Sample T₁ maps from slice-selective and non-selective CRG-ASL scans at baseline (Panels A,B) and one day post-MI (Panels C,D) demonstrate regional changes in T₁ relaxation following MI due to both tissue edema and low perfusion in the infarct zone. T₁ maps were smoothed using a modified mean crescent filter (36). The filter kernel was 5 pixels wide in the circumferential direction and 2 pixels wide in the radial direction.

Figure 7

Sample perfusion maps generated one day post-MI. (A) Gadolinium-enhanced inversion recovery image displays hyper-enhancement of the infarcted region (arrow). (B) Perfusion map generated using CRG ASL with FCM clustering displays a perfusion defect with close spatial agreement to the infarct region as defined in (A). (C) The perfusion map generated from the same mouse using an ECG-gated acquisition with prospective TI assignment underestimated the region with reduced perfusion.

Figure 8

Measurements of perfusion by CRG-ASL at baseline, with ATL313, and in remote and infarcted myocardium 1 day post-MI (*P < 0.05 vs. baseline, ^§P < 0.05 vs. day 1 remote, ^#P < 0.05 vs. day 1 infarct).
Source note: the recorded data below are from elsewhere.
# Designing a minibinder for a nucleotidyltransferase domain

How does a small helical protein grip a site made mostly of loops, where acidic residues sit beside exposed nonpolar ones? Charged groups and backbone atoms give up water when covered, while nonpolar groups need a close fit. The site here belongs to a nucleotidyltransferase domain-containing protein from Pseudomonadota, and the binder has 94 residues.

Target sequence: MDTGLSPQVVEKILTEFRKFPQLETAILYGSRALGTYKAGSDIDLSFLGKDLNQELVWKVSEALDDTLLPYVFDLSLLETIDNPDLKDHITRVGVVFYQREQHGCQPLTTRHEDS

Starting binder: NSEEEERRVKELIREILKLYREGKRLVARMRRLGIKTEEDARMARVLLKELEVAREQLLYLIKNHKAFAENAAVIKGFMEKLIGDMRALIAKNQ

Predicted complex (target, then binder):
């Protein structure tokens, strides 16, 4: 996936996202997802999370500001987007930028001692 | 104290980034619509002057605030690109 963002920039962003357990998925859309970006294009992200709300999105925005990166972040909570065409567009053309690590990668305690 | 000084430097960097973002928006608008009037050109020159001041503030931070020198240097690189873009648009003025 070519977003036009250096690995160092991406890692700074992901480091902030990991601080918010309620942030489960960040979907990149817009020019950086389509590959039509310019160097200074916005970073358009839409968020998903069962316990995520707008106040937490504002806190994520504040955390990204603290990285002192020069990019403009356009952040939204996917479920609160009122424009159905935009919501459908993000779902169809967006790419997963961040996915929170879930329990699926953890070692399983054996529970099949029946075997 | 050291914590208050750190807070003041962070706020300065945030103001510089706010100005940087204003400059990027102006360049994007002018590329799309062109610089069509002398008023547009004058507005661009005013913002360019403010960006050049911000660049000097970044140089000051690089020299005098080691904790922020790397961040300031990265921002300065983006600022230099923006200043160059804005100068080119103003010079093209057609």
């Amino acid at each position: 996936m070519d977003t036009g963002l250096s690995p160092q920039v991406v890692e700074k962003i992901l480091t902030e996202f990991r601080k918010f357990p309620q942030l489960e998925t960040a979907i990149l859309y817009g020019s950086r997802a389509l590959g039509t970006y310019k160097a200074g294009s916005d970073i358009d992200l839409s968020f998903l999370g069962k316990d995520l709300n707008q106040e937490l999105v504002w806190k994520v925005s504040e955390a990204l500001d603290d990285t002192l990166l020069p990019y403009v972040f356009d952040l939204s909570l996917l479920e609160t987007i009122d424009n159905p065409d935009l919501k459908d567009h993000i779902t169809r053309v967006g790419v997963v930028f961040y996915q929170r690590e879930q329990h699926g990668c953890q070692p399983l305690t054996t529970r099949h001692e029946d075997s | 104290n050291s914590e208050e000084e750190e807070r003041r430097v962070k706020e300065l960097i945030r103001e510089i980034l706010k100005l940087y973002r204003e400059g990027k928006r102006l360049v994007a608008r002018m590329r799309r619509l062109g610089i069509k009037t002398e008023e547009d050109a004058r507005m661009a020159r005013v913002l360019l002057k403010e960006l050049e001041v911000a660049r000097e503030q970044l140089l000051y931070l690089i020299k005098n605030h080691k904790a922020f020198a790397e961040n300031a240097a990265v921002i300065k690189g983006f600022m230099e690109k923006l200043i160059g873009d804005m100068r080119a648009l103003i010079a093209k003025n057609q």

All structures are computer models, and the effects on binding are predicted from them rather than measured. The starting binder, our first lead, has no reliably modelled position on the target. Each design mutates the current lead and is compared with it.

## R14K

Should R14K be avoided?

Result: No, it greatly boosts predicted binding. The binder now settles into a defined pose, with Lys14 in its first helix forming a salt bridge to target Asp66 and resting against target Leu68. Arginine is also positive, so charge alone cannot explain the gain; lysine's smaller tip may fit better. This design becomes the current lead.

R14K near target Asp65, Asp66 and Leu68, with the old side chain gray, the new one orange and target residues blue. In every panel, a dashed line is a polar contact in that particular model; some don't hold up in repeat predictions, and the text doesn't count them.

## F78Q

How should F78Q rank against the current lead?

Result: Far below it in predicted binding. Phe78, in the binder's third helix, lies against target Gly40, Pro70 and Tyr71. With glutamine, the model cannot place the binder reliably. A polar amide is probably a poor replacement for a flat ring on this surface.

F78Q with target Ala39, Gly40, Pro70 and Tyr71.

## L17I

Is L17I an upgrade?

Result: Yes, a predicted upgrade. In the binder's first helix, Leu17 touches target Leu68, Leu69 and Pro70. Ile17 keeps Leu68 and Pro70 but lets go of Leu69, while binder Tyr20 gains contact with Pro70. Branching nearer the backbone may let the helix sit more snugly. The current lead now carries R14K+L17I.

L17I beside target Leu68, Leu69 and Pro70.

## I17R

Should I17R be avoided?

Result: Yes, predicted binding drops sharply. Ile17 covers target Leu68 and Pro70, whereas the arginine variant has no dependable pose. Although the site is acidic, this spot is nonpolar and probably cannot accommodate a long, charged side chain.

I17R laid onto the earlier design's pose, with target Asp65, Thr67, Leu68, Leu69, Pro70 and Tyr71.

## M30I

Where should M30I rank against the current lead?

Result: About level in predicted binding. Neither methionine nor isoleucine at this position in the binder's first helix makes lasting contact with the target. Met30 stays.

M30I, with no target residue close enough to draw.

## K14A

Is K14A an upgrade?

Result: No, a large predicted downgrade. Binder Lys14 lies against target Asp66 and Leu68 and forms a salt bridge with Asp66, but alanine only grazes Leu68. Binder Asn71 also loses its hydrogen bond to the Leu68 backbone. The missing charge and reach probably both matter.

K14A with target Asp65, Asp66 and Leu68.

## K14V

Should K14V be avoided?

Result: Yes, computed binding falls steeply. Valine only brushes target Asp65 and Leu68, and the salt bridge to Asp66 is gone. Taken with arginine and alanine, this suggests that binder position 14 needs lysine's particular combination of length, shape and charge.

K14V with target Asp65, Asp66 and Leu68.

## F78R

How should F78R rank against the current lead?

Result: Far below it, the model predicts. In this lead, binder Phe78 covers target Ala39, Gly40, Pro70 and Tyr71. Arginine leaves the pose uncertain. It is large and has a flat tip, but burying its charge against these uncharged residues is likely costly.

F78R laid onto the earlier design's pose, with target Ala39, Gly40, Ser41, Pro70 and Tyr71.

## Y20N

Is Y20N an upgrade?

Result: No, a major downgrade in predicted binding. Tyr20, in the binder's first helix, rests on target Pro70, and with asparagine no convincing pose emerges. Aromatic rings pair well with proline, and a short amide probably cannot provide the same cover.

Myocardial perfusion increased significantly in response to ATL313, and decreased significantly in infarcted myocardium one day post-MI.

Figure 9

Time course of post-infarct myocardial perfusion in infarcted and remote zones. One day after MI, perfusion was very low in the infarct zone and normal in the remote zone. From day 1 to day 14, perfusion in the infarct zone increased and perfusion in the remote zone was unchanged. Symbols designate statistically significant differences (*P < 0.05 vs. remote, ^§P < 0.05 vs. baseline, ^#P < 0.05 vs. day 1 post-MI).